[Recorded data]
·····

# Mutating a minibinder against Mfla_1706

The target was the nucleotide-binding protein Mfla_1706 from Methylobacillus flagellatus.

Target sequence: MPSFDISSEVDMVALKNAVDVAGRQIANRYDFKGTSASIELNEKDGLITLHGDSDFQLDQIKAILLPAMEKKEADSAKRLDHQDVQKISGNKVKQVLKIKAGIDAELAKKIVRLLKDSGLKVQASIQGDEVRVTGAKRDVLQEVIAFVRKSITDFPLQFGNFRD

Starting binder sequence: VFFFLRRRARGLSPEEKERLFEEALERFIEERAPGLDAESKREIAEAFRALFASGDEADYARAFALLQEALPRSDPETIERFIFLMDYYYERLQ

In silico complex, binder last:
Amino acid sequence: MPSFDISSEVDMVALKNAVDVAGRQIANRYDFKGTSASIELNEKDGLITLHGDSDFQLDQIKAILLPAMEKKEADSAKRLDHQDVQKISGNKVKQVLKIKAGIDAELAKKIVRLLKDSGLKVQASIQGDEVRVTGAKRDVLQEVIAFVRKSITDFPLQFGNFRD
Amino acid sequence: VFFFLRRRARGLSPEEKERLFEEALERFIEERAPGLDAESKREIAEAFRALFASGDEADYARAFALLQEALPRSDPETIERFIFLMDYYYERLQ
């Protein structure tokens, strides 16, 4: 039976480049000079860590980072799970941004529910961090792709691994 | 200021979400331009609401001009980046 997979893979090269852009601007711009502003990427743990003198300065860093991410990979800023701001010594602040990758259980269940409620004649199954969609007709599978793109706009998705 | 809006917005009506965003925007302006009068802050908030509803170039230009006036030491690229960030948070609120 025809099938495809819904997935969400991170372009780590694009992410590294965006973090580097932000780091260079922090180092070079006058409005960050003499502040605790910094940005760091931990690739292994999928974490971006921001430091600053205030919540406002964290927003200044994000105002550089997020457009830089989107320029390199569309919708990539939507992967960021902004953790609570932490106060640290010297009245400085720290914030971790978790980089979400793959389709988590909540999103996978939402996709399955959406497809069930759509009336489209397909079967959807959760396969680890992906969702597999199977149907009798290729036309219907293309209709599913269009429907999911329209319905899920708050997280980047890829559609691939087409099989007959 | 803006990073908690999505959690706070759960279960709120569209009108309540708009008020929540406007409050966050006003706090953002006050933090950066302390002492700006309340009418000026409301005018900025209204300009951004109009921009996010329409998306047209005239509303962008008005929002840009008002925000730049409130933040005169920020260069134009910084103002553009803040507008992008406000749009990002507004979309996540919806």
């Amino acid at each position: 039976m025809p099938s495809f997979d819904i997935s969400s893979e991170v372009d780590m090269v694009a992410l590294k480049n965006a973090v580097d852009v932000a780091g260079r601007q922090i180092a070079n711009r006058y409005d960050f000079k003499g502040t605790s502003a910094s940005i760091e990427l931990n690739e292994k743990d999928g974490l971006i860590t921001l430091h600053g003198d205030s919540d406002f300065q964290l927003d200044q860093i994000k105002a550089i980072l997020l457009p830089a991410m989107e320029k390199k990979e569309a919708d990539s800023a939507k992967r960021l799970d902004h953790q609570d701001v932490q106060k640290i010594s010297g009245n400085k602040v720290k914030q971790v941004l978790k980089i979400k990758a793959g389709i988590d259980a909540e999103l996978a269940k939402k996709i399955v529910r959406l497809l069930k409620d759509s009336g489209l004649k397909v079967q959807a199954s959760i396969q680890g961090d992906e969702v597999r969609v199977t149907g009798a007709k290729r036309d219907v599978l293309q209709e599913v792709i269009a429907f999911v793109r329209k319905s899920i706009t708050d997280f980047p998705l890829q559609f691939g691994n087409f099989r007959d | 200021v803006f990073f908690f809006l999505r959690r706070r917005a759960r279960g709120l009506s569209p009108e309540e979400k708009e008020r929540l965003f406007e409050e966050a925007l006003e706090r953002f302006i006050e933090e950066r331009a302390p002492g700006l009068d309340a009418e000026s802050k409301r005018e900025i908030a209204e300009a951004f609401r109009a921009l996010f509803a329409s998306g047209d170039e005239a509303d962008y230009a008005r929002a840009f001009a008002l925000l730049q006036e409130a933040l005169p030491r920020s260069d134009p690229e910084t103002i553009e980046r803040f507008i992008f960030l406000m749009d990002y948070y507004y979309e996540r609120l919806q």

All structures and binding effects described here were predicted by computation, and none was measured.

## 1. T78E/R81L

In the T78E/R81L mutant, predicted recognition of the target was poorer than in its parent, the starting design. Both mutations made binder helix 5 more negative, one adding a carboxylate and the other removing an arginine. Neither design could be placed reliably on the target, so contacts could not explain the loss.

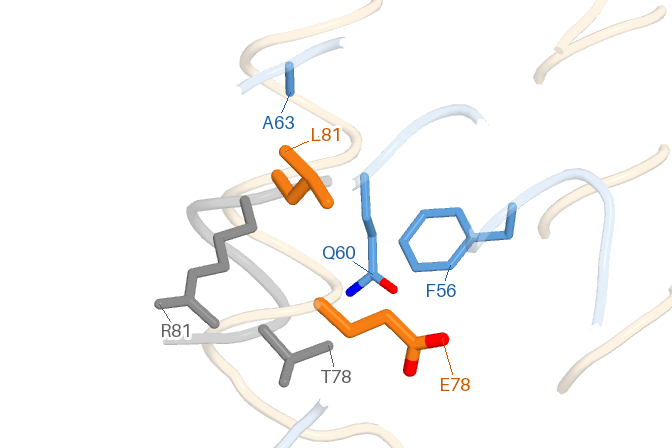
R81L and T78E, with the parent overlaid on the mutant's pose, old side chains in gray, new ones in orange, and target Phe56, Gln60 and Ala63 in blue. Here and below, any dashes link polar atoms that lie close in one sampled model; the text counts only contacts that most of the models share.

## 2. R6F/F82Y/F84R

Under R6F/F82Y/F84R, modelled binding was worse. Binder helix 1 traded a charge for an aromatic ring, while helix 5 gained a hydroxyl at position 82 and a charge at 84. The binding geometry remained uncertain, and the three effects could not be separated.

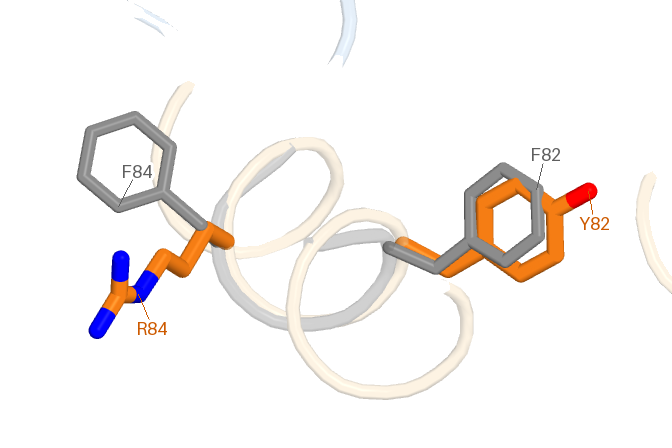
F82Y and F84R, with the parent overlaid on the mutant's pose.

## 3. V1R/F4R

·····

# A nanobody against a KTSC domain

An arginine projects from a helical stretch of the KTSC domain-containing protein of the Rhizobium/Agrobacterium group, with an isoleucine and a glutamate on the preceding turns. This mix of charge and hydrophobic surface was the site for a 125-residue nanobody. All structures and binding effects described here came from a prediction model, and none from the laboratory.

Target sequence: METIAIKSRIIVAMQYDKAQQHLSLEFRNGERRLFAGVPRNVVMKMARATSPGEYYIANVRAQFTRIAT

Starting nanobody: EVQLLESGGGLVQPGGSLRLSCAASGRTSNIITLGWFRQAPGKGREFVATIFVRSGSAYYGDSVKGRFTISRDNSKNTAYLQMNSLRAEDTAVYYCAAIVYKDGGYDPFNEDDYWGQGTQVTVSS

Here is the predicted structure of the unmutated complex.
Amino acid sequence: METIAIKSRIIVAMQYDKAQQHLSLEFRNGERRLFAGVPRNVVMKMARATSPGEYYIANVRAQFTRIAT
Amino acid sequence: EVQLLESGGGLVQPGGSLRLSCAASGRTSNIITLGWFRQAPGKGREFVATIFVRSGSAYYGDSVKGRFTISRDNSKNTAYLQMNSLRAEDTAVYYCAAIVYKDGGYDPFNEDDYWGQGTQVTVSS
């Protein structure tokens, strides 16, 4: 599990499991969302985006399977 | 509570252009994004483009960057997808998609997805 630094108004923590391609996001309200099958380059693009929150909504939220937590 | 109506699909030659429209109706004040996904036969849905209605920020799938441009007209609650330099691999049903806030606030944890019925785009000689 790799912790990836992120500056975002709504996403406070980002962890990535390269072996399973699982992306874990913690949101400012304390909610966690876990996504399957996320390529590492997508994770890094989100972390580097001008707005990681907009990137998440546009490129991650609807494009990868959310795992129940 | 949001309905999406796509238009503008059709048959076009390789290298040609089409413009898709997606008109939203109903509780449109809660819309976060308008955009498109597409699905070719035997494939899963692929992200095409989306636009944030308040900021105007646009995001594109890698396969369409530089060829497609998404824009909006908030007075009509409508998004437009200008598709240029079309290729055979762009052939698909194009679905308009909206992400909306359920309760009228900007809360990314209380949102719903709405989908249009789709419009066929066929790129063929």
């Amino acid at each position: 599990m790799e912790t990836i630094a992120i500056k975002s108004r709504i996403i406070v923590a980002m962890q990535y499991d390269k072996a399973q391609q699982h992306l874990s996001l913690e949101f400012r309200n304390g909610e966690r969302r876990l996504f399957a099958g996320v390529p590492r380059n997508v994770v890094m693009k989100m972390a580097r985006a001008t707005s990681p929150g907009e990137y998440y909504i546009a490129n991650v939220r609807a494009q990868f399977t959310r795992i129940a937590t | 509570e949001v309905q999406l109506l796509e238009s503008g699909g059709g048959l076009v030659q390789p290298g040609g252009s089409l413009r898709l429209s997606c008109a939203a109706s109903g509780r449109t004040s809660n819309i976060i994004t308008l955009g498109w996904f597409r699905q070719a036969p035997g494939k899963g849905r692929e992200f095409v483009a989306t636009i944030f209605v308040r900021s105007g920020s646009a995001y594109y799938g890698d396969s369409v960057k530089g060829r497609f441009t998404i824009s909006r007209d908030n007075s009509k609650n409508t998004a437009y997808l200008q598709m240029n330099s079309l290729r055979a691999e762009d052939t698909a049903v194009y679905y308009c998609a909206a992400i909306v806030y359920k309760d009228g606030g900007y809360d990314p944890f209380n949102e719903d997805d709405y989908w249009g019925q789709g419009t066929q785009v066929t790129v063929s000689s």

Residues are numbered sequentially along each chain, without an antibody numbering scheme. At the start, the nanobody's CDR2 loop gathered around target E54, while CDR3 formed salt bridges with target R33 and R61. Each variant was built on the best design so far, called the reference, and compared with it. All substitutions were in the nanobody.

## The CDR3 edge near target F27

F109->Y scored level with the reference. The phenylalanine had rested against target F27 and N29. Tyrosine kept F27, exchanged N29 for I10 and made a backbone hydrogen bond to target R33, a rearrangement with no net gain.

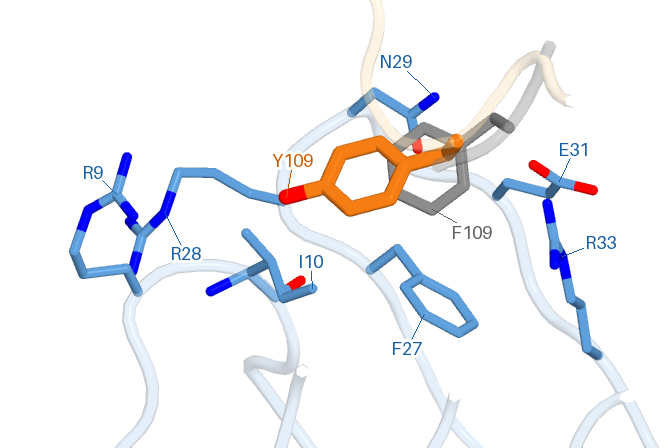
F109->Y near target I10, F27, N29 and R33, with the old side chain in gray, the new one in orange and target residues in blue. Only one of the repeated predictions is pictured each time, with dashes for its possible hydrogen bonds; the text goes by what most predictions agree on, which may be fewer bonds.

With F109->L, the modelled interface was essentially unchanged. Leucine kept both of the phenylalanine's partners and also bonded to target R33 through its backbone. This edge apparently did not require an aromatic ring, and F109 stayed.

·····

» Your goal:
Using only the entries above, output the line with "## The CDR3 edge near target F27", the line with "F109->Y scored level", and all lines between them, exactly as they stand.

» Written solution:
## The CDR3 edge near target F27

F109->Y scored level with the reference. The phenylalanine had rested against target F27 and N29. Tyrosine kept F27, exchanged N29 for I10 and made a backbone hydrogen bond to target R33, a rearrangement with no net gain.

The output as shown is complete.